===== DATA

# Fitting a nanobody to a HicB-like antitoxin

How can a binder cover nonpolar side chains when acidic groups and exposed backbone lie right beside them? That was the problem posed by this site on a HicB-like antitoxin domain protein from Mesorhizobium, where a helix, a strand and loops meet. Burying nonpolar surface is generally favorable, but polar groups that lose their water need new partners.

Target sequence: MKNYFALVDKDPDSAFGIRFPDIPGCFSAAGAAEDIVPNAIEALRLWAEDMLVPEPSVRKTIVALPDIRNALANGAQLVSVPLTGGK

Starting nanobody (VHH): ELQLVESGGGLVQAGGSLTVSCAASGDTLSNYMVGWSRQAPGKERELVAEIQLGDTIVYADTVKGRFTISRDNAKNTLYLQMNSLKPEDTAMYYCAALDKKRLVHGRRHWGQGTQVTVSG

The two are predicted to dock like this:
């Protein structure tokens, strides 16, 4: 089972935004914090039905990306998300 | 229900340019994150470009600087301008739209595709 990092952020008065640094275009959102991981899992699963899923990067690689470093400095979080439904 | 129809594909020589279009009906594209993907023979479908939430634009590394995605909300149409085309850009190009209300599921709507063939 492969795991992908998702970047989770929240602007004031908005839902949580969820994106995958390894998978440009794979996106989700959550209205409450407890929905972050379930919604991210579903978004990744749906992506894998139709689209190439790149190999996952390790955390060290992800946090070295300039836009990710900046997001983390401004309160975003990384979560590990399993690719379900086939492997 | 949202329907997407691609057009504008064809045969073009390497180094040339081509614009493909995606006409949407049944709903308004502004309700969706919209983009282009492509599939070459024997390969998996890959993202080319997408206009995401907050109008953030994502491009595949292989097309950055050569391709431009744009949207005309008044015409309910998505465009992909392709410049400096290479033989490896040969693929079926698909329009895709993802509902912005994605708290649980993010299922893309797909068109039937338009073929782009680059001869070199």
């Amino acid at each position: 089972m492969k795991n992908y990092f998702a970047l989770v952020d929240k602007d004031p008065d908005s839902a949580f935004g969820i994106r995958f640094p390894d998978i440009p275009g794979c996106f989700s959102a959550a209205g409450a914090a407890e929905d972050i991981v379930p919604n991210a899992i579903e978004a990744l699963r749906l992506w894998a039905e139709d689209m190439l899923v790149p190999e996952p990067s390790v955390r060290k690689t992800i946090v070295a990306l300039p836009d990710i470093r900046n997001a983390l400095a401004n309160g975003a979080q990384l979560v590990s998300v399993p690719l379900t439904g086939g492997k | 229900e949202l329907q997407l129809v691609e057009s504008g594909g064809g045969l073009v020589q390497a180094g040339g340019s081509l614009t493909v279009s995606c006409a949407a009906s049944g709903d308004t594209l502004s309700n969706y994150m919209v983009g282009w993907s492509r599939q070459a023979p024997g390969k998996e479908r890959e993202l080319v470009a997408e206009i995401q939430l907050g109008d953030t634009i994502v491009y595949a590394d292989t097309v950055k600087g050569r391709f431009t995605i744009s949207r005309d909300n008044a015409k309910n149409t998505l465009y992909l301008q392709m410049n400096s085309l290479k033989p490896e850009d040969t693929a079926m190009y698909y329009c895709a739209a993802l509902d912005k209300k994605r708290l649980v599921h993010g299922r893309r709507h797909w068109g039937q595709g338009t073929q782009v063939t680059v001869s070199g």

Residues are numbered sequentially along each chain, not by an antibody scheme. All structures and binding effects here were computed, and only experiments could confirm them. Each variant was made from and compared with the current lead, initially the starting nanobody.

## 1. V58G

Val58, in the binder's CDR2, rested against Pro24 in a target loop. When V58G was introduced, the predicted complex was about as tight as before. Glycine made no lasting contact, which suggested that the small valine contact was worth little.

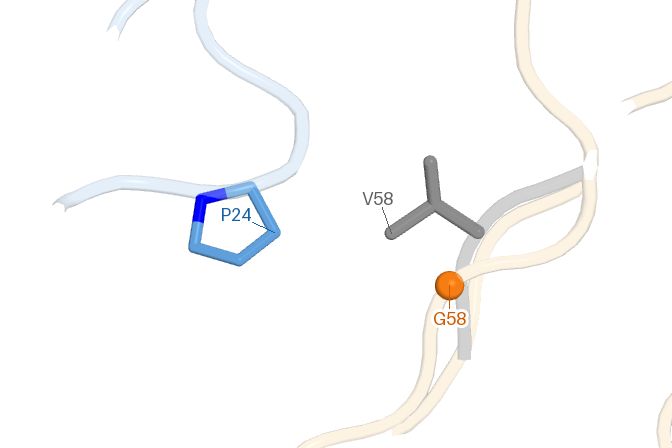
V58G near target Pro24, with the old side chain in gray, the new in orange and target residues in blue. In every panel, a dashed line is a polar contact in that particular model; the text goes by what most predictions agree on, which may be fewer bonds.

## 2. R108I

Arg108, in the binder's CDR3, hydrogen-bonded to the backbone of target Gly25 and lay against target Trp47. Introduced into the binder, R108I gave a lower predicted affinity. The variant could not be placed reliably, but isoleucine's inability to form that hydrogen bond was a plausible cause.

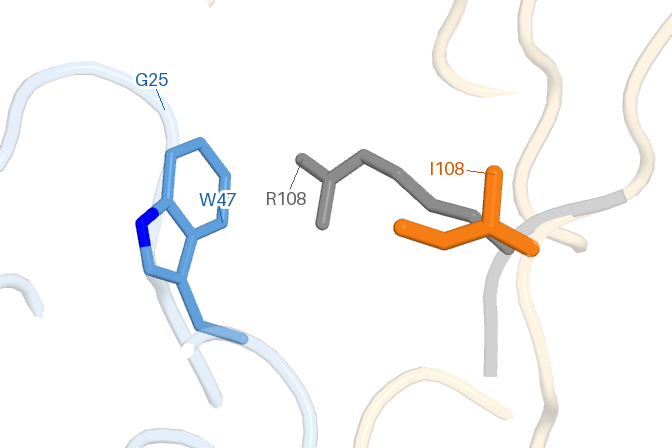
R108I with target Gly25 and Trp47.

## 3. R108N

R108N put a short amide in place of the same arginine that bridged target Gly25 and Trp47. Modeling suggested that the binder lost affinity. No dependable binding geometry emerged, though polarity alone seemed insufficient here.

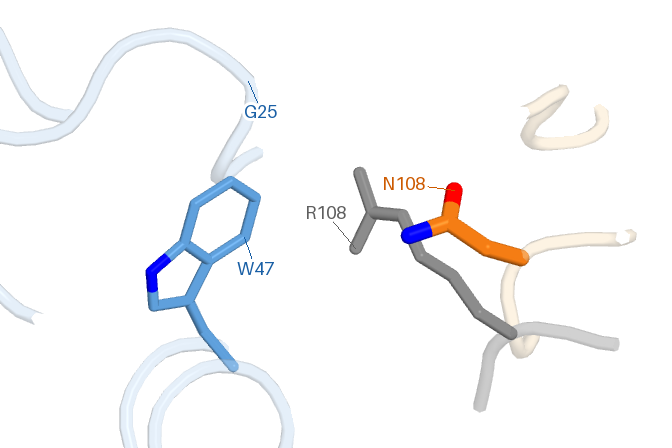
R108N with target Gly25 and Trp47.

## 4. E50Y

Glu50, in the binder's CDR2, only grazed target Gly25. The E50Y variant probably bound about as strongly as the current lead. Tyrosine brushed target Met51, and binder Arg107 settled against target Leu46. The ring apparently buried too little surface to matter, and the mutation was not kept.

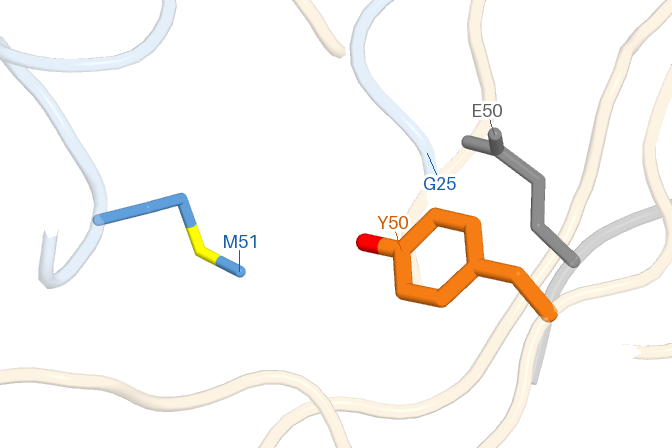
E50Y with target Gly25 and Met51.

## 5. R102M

==========

• _THE PROBLEM_
Scan the material above line by line and report how many lines contain the word "from", nothing further.

• _RESPONSE TO THE TASK_
2